Great powers
Great powers
● Great powers must have significant regional influence within their ‘near abroad’.
● They should have the capacity for significant military outreach.
● They should possess a major role in international organisations, providing them with significant structural power.
● They will have some of the strongest economies in the world.
The term ‘great power’ originates from the early 19th century, when it was used to describe the combatants of the Napoleonic Wars – Austria, France, Great Britain, Prussia and Russia. There is no single agreed definition. Some thinkers have defined it in terms of military power or capability.
Others, such as Kenneth Waltz – the founder of neo-realism – use these criteria.
• Population and territory.
• Resources.
• Economic development.
• Political stability.
• Competence and military strength.
A further relevant criterion is the ability to project power beyond the state’s geographical region. Of the five countries represented at the Congress of Vienna in 1814–15, which agreed a peace settlement to end the Napoleonic Wars, Great Britain came closest to satisfying all the criteria for great power status. In 1922, the British Empire covered nearly a quarter of the globe and ruled about one-fiſth of the world’s population. It was the foremost naval power and the richest and most developed economy in the world.

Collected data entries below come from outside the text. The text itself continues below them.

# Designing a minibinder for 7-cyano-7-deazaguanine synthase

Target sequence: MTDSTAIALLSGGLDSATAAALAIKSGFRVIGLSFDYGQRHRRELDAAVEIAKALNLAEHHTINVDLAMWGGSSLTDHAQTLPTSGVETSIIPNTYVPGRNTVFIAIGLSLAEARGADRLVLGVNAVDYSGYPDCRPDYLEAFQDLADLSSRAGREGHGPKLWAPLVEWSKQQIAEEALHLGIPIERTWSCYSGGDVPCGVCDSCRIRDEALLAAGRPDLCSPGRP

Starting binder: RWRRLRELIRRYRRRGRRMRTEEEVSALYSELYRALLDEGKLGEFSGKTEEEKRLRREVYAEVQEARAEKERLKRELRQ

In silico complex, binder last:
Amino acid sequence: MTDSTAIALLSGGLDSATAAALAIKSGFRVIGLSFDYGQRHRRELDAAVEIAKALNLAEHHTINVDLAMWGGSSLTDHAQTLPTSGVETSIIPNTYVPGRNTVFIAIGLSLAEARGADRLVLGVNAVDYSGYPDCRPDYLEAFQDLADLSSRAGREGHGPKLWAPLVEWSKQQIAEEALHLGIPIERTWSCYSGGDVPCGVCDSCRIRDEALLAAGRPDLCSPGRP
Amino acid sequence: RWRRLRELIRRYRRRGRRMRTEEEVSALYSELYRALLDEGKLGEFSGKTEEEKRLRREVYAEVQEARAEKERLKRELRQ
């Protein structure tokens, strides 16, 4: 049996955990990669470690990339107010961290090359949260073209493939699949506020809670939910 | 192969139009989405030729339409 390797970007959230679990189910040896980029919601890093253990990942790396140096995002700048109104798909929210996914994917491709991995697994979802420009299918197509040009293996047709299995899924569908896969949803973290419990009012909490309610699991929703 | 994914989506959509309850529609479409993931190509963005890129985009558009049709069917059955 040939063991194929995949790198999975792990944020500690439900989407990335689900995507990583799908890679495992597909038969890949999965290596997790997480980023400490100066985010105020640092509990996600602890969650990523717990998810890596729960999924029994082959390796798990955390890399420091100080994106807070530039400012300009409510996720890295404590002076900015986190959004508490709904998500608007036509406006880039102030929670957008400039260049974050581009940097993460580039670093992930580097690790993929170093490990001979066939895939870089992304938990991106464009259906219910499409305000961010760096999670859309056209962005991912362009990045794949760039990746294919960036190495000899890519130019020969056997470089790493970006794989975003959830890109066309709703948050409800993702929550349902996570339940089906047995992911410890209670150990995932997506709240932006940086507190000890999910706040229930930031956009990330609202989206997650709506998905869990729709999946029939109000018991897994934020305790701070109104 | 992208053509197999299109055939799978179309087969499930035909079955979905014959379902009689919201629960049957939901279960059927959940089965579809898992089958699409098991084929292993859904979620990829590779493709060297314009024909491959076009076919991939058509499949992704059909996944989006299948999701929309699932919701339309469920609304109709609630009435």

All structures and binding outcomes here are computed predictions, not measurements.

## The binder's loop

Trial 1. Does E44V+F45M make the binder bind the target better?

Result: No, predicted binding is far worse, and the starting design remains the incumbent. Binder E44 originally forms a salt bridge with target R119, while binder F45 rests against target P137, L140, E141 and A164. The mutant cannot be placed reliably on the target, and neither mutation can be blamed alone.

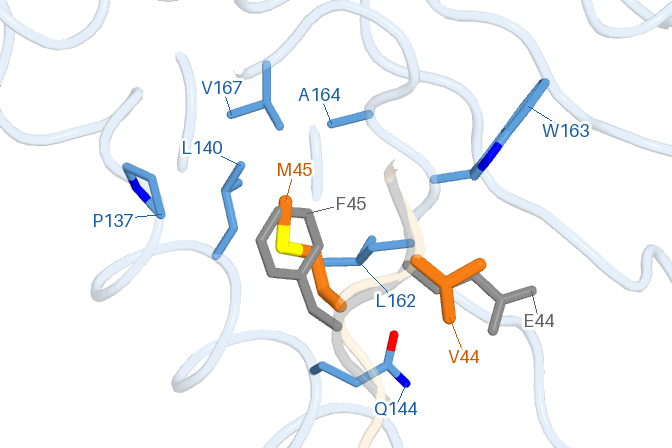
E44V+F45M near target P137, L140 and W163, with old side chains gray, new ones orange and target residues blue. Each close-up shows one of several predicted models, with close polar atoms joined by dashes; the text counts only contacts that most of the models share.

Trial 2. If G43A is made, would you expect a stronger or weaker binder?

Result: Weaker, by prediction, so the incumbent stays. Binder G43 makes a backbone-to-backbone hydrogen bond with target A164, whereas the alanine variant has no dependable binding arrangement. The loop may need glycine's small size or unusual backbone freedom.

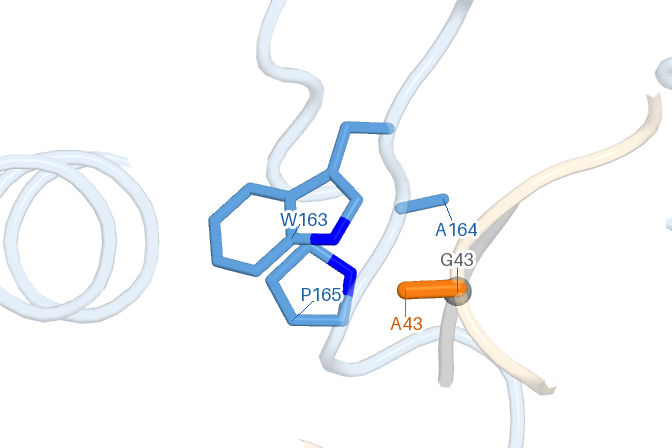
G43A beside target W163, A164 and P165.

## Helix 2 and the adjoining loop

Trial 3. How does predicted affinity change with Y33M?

By the start of the 20th century, Germany was challenging Britain militarily and its rapid industrialisation at the end of the 19th century made it a rival economically too. The United States was also beginning to emerge, predominantly as a developing economy. The Monroe Doctrine – the guiding principle of US foreign policy since 1823 – prohibited the country from interference in European affairs, which stopped it becoming a military power until the Second World War.